NEW YORK (Thomson Reuters Foundation) - The U.S. military’s biggest base on American soil has begun drawing nearly half of its power from renewable energy, days after President Donald Trump’s decision to pull out of a global agreement to fight climate change.
Fort Hood, in Texas, has shifted away from fossil fuels to wind- and solar-generated energy in order to shield the base from its dependence on outside sources, a spokesman said.
“We need to be autonomous. If the unfortunate thing happened and we were under attack or someone attacked our power grid, you’d certainly want Fort Hood to be able to respond,” Chris Haug, a spokesman for Fort Hood, said in a phone interview.
The project brings the Army base, home to 36,500 active-duty personnel and some 6,000 buildings, in line with the Department of Defense’s decade-long effort to convert its fossil fuel-hungry operations to renewable power.

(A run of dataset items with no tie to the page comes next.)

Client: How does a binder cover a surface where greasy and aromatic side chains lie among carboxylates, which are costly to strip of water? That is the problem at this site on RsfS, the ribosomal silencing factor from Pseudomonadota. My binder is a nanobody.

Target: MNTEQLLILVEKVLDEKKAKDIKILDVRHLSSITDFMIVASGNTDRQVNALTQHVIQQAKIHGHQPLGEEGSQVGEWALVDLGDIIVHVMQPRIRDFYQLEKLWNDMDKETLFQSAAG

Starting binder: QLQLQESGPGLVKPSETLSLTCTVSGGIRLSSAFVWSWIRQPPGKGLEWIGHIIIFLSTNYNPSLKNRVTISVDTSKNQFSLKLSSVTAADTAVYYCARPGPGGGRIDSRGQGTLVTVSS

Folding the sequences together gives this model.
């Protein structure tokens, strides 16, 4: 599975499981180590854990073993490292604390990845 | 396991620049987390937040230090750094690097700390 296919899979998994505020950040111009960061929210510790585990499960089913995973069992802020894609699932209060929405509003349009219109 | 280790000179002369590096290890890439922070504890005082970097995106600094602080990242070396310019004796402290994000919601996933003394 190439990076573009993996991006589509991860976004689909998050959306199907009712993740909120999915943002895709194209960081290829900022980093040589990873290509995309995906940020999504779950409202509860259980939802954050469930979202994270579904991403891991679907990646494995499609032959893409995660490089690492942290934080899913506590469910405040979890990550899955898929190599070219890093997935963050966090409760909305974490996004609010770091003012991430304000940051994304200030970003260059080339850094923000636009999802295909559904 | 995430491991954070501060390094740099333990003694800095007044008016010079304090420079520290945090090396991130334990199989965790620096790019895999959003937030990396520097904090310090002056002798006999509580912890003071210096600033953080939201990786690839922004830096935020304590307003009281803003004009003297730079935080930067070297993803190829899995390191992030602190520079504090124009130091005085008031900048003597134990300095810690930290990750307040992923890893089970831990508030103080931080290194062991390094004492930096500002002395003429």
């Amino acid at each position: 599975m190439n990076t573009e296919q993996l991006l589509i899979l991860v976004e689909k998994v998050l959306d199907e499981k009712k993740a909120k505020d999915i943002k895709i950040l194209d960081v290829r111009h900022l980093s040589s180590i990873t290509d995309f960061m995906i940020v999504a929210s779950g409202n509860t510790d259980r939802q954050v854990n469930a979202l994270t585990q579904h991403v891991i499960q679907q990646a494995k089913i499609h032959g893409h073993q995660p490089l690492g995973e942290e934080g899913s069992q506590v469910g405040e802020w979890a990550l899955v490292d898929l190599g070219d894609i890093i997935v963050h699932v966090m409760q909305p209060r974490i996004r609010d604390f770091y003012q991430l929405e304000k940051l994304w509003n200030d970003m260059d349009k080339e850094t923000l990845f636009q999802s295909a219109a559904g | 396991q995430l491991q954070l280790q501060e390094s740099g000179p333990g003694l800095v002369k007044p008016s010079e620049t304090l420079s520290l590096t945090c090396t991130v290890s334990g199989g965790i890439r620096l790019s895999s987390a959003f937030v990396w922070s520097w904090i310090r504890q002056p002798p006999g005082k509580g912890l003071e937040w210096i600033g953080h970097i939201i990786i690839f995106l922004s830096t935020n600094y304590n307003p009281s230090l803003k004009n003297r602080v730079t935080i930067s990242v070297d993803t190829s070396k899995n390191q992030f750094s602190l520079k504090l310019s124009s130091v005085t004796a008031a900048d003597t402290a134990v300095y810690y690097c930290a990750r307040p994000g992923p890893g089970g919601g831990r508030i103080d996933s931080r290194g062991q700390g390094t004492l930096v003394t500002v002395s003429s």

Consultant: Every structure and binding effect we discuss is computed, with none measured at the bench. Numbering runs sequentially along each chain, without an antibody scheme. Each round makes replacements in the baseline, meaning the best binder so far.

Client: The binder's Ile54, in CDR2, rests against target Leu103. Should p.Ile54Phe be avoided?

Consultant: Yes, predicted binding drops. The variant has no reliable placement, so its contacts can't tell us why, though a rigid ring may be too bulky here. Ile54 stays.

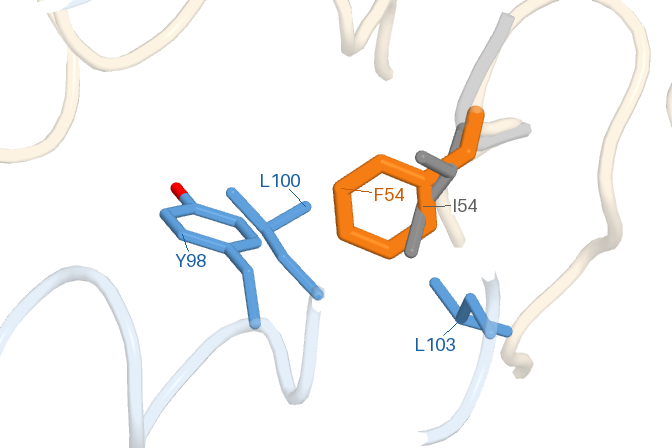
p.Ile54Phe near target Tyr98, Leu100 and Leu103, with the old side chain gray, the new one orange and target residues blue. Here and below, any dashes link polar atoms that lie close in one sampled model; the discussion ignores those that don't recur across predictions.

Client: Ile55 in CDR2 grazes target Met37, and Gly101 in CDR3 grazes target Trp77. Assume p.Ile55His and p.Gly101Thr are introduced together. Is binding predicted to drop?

It comes in the wake of a President Trump’s decision last week to withdraw the United States from a landmark a global agreement to fight climate change, the Paris accord, a move that drew condemnation from world leaders and heads of industry.
The project is already fully operational. Its 63,000 solar panels, located on the base’s grounds, and 21 off-base wind turbines provide a total of some 65 megawatts of power, according to an Army statement.
Previously, some 77 percent of base’s energy was generated by fossil fuels, a 2015 draft report assessing the renewable energy plan shows.
Burning fossil fuel generates greenhouse gases that are blamed by scientists for warming the planet.
The Paris accord aims to reduce such emissions, including by encouraging a shift to clean energy.
Fort Hood’s new solar field and wind farm will result in savings of more than $100 million over some 30 years, the Army said.
Over the last decade, the U.S. military and intelligence officials have developed a broad agreement about the security threats that climate change presents, in part by threatening to cause natural disasters in densely populated coastal areas, damage American military bases worldwide and open up new natural resources to global competition.
The number of military renewable energy projects nearly tripled to 1,390 between 2011 and 2015, a Reuters analysis of Department of Defense data previously showed.
The Defense Logistics Agency (DLA), a Department of Defense agency assisting the Army in its renewable-energy shift, is also working with the U.S. Air Force on long-term renewable energy projects, a DLA spokeswoman told the Thomson Reuters Foundation.